Within NREL's Energy Systems Integration Facility, the Modeling, Simulation, and Optimization Capability (MSOC) team—a part of the Computational Science Center—works with the Grid Planning and Analysis Center (GPAC) and with researchers across NREL on grid modernization, energy systems integration, and mobility electrification projects.

Researchers for the National Transmission Planning Study (NTP Study) came to MSOC with a need: They wanted to create a nodal representation of the U.S. transmission system with 95,000 buses and 130,000 transmission lines. But existing software for modeling the transmission system did not have the capability to scale and support the size of the analysis envisioned in the study, which sought to model the whole United States for every node and hour of the year and use that data to link with other modeling frameworks.

The NTP Study is led by the U.S. Department of Energy's Grid Deployment Office and conducted in partnership with NREL and the Pacific Northwest National Laboratory. With the goals of providing transmission that spreads benefits to electricity customers nationwide, informing transmission planning processes, and identifying strategies to accelerate decarbonization while maintaining system reliability, the NTP Study needed robust calculations and modeling of transmission constraints.

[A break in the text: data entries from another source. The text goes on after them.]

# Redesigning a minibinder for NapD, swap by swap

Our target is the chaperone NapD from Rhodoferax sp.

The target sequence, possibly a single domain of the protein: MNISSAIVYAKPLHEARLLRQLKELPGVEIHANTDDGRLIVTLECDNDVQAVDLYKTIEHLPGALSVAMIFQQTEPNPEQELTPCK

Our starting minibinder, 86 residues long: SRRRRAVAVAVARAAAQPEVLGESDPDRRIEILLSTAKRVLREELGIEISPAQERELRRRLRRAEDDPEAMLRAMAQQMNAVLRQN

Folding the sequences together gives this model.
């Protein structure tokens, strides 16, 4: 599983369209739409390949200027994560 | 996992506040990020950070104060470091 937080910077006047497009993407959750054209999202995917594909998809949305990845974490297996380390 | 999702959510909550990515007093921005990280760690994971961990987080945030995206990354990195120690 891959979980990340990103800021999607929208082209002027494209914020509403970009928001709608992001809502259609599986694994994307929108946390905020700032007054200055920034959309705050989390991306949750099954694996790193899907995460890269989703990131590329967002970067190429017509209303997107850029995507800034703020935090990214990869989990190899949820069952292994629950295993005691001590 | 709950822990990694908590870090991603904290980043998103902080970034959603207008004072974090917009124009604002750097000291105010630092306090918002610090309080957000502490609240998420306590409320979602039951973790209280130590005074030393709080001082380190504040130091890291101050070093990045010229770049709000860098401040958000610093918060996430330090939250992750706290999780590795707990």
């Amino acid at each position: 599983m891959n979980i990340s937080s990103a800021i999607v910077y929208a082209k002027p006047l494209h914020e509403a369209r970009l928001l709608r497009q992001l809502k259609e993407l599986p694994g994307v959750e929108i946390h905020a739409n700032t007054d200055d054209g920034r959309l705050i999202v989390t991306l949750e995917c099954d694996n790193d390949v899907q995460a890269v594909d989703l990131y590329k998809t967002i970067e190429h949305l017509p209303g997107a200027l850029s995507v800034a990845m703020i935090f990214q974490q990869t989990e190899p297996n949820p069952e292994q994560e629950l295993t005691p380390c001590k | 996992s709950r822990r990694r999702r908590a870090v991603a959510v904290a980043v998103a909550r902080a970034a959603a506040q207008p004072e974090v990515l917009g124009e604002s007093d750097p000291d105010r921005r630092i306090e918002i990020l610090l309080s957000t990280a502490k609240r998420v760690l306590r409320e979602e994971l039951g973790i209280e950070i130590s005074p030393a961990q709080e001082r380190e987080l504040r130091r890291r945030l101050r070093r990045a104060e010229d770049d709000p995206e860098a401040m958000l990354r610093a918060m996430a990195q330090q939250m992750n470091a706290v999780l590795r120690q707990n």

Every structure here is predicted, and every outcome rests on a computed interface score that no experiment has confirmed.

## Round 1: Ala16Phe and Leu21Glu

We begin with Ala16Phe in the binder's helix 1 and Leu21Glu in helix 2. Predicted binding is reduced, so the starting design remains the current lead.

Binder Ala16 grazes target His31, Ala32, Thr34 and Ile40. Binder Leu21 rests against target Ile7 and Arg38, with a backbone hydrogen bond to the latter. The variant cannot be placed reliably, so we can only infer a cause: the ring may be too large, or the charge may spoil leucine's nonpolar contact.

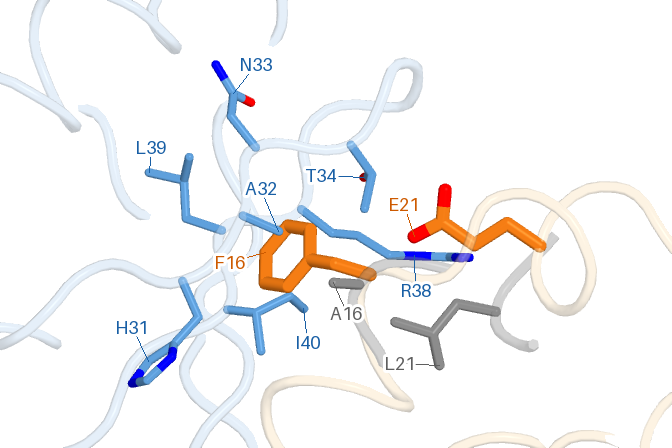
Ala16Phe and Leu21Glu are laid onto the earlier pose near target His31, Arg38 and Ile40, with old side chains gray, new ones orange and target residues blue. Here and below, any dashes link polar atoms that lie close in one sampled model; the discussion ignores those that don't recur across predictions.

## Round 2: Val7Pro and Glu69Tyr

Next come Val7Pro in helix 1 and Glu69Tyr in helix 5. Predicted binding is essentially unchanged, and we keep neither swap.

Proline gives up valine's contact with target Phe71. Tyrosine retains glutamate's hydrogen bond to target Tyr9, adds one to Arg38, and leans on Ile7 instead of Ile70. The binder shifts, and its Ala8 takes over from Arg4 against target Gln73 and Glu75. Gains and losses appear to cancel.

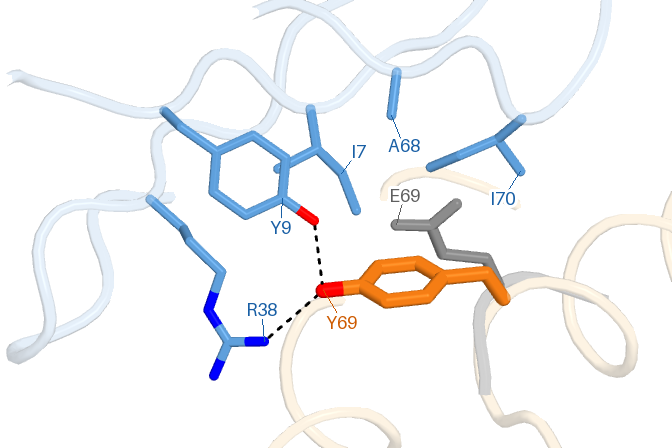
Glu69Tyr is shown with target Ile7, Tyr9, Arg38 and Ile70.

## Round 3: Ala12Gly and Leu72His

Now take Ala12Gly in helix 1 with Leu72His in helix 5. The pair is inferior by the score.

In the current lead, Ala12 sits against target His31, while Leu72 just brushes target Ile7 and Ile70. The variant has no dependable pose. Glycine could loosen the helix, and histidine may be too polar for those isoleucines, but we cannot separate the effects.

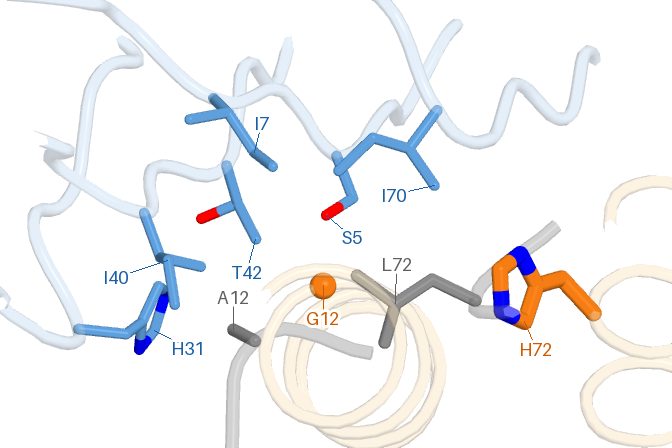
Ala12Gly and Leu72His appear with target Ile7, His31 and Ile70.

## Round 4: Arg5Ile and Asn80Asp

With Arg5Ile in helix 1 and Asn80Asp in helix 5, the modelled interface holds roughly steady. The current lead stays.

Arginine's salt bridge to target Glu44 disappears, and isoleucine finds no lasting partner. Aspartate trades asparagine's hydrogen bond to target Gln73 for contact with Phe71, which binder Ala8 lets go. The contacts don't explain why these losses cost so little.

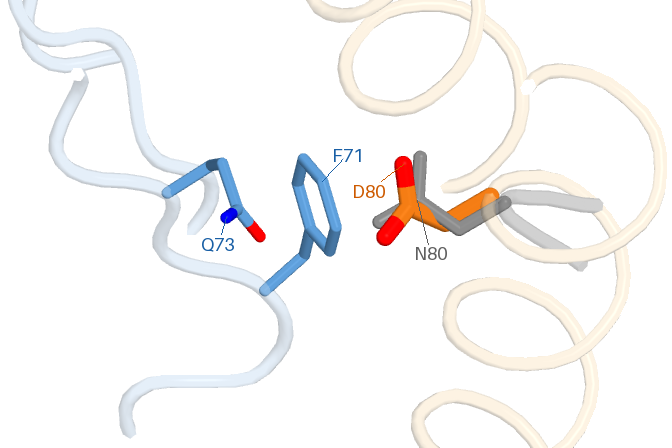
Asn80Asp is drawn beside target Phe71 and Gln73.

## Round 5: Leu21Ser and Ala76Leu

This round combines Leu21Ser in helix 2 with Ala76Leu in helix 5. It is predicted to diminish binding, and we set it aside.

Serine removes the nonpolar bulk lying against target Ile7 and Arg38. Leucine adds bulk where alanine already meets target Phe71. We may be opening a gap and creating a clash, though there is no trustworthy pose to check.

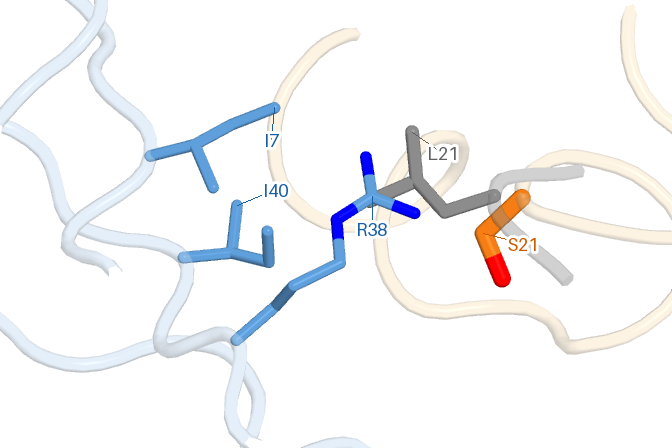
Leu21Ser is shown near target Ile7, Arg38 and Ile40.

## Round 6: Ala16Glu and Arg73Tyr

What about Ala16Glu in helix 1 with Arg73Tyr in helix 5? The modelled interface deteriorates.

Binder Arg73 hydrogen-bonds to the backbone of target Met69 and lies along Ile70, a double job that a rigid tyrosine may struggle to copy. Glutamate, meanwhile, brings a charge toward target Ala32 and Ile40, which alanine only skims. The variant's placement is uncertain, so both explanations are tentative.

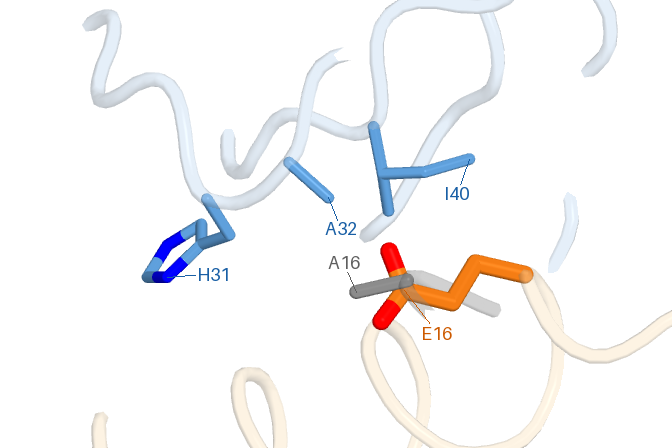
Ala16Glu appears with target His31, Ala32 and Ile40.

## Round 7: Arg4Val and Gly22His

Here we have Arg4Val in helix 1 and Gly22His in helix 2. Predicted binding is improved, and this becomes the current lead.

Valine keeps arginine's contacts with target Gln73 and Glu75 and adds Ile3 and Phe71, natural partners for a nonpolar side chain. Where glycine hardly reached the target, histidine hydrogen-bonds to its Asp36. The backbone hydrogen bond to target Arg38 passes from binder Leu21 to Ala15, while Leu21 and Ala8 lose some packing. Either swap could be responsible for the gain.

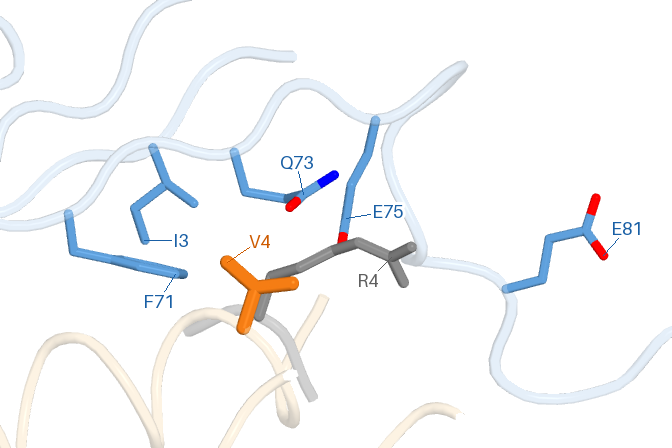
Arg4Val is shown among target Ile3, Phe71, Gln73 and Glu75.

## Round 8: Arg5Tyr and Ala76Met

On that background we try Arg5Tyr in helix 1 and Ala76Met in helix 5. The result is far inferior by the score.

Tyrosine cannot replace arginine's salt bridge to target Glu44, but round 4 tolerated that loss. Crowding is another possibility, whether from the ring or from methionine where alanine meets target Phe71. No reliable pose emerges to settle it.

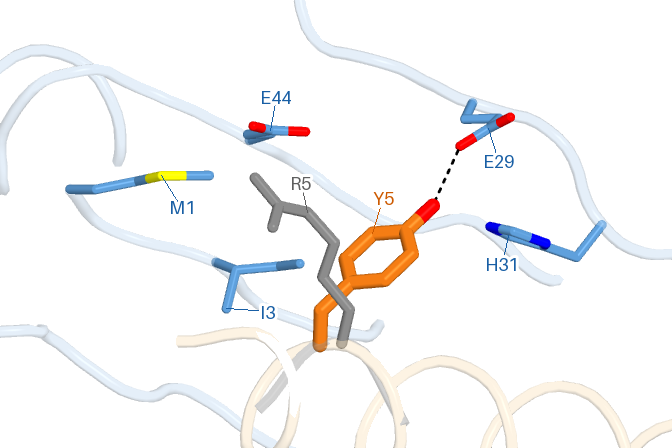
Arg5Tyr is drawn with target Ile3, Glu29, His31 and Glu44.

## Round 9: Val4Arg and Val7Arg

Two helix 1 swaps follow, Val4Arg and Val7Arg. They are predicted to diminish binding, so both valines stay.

José Daniel Lara, a GPAC researcher who is the lead developer of NREL's Sienna framework, had a design in mind to enable the NTP Study to scale problems. He turned to MSOC to help bring his vision to life and found researchers Bernard Knueven and Devon Sigler, who specialize in applied mathematics.

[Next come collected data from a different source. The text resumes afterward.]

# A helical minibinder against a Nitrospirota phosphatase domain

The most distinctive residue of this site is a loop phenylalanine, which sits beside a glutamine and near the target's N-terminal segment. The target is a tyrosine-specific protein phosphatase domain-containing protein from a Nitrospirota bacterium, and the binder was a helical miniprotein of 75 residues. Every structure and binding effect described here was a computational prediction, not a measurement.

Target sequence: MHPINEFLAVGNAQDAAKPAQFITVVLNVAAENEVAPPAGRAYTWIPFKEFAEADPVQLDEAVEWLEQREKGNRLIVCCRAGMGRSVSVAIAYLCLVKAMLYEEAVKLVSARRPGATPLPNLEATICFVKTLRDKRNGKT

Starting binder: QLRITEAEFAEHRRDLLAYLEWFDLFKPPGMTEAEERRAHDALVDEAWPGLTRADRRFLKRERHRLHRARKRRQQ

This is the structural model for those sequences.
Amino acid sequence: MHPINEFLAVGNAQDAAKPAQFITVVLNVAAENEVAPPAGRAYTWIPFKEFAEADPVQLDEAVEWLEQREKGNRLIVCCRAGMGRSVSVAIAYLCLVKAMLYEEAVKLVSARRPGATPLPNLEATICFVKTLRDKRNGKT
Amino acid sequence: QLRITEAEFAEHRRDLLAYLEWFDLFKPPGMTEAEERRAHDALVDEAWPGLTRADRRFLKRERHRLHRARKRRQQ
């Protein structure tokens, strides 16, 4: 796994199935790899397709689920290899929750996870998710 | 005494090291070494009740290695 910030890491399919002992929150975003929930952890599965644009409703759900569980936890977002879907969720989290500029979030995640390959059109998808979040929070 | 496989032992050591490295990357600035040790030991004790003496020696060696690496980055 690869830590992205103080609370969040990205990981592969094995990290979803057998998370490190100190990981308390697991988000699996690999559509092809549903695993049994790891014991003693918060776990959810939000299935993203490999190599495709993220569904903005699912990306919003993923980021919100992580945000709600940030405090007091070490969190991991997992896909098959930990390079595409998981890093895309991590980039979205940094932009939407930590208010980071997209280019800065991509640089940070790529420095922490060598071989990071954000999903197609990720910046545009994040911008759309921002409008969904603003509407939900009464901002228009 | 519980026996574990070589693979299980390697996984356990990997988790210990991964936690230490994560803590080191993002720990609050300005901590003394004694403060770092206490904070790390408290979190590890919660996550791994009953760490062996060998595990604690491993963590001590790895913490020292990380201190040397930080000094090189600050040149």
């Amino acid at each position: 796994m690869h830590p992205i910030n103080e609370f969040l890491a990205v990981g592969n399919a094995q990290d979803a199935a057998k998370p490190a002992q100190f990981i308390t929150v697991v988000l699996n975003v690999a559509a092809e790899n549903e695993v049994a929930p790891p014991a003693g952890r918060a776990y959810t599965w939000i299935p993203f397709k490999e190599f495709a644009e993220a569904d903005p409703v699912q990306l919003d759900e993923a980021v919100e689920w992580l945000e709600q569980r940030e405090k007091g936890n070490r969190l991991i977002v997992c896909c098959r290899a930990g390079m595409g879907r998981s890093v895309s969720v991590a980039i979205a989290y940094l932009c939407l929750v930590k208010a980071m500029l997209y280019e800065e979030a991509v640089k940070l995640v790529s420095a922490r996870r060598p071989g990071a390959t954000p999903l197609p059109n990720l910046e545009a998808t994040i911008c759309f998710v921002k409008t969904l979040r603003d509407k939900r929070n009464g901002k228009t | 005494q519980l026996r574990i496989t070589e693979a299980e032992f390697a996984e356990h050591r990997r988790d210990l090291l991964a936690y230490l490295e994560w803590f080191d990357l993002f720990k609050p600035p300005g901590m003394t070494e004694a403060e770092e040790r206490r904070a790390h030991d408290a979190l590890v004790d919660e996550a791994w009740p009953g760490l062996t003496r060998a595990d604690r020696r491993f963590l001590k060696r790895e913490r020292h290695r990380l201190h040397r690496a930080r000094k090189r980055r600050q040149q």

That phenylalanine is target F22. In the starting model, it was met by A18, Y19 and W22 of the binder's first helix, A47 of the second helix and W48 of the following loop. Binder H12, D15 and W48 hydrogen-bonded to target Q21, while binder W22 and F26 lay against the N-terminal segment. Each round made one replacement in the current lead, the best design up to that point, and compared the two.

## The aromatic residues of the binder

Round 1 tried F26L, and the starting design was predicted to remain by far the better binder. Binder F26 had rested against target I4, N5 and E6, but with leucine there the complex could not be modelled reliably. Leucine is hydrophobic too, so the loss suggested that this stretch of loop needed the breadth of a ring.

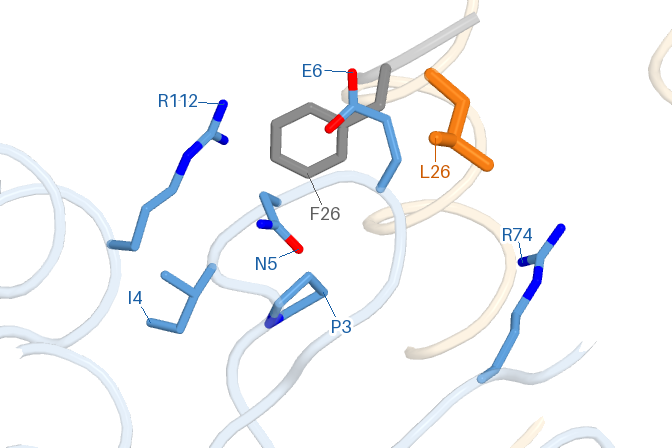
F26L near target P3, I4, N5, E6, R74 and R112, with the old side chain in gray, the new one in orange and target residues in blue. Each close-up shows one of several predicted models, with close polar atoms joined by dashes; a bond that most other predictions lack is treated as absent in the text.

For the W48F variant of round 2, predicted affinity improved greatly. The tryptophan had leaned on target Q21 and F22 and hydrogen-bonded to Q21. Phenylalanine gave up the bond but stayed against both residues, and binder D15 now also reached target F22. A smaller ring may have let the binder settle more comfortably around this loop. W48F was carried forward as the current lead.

"We looked at the software and knew we could help the NTP Study with more efficient processes, and we had a talented postdoctoral researcher, Alessandro Castelli, who could help," Knueven said. "We collaborated with scientists in GPAC and implemented new software to calculate the power flow sensitivity matrix—which describes how line flows change when load or generation changes—up to 20 times faster while using five times less memory on large-scale instances. We also made it so that you only need to compute the parts you want to focus on."

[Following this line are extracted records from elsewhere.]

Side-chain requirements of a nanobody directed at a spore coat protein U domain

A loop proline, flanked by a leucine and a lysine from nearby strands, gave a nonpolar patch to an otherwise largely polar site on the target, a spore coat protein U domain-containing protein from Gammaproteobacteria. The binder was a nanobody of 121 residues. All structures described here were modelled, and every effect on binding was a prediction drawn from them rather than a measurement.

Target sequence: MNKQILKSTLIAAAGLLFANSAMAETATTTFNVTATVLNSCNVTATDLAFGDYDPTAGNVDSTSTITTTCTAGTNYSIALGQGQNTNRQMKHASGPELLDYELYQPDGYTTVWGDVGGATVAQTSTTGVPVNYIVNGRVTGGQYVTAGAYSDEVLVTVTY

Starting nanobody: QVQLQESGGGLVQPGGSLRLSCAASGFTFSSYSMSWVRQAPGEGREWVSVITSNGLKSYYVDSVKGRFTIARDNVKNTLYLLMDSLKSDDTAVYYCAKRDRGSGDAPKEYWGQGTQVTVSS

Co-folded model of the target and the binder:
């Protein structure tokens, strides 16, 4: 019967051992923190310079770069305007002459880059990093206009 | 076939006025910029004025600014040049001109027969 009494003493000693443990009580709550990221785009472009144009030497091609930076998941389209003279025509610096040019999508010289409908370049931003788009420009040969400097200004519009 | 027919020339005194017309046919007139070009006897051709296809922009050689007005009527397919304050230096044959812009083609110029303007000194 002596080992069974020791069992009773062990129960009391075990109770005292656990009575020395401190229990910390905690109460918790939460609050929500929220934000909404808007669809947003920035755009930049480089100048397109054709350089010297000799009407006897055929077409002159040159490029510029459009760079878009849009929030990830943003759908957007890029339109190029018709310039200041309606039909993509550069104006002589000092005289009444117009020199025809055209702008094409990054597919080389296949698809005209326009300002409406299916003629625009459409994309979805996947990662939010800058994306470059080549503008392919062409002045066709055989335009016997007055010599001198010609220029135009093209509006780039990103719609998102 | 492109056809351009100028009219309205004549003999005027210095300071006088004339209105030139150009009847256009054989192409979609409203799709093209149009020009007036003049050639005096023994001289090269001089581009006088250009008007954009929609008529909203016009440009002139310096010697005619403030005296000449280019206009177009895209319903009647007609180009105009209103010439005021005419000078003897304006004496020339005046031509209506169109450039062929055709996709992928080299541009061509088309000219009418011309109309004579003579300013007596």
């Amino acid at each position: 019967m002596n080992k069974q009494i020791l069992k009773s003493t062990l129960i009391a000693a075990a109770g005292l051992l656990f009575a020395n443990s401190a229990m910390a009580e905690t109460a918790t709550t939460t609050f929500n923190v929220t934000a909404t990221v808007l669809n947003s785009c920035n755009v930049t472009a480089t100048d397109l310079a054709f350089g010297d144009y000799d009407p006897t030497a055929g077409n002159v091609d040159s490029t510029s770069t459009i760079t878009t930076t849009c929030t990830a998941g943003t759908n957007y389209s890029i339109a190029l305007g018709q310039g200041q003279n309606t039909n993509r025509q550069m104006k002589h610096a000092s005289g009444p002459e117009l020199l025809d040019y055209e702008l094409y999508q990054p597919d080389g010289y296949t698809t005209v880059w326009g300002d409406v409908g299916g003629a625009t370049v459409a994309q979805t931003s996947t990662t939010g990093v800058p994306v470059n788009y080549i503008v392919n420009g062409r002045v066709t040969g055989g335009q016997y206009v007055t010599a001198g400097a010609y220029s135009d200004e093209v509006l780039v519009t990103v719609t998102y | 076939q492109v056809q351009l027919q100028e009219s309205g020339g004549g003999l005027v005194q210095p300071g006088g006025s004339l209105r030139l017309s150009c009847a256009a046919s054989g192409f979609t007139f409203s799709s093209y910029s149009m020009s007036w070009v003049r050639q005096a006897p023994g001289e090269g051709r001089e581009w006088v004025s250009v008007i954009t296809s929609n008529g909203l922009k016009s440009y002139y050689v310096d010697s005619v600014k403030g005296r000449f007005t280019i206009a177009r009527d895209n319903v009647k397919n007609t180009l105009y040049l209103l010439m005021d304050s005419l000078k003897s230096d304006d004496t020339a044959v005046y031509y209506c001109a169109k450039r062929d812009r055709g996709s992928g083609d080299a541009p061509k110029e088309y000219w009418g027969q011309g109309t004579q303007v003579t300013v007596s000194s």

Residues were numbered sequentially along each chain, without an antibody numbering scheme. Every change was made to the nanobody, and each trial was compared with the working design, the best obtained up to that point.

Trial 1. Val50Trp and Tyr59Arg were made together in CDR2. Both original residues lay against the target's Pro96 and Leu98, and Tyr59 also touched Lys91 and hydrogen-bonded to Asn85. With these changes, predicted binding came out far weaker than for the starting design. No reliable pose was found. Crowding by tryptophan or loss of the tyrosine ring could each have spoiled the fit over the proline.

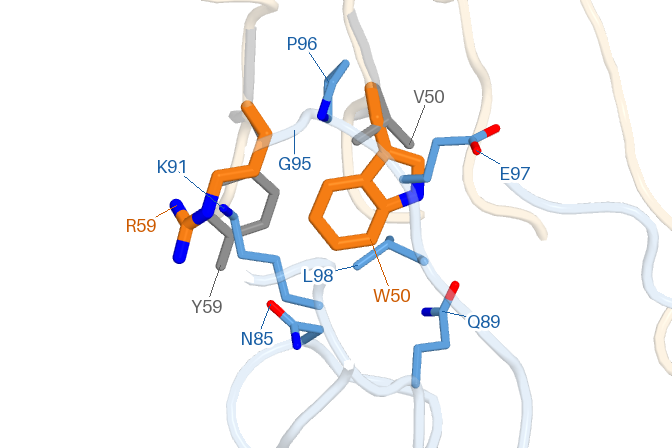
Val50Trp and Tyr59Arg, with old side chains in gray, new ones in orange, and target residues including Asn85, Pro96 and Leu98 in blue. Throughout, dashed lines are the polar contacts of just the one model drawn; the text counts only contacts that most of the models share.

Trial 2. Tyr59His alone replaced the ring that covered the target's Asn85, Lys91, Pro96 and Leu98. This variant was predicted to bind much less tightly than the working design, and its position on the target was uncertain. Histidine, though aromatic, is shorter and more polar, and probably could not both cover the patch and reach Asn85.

Those improvements were integrated into a new software package, PowerNetworkMatrices, which is part of the Sienna modeling ecosystem. Instead of calculating an entire matrix to pick out a small section, the new software directly calculates a specific section.

"The power flow sensitivity matrix is there to do a calculation that allows you to understand how power is going to flow through the whole network, but if you're only interested in certain lines in the network, you actually only need certain rows of the matrix," Sigler said. "That saves you a massive amount of time."

Think of a bucket of marbles of all different colors, Sigler offered as an analogy. You could try and select all blue marbles from a larger bucket.

"This method generates a smaller bucket with only blue marbles in the first place," he said. "That makes for a more efficient, easier task. When you can focus on the thing you're really interested in observing and evaluating, your work will be easier."

The approach is more efficient, which reduces computational bottlenecks, and means that researchers can even use their laptops for some work. The MSOC team plans to continue collaborating on the NTP Study in hopes of making more computational improvements to project workflows.

"We haven't changed anything about the simulation," Knueven said. "We haven't simplified it. You get identical results. It's just much more efficient."

MSOC wants to help researchers run simulations without simplifying them. "Through high-performance computing and advanced math, we can enable people to run the original simulation without simplifying, because there are things you sacrifice in your analysis when you have to simplify simulations," Sigler said.

MSOC's work helped make the optimization model solvable so that the NTP Study team could focus on the desired experiments they wanted to run.

"With the technical challenges solved through this NREL collaboration, the NTP Study can more effectively highlight transmission options that benefit customers and inform transmission planning throughout the country," Lara said. The NTP Study and its key findings will be released later this year.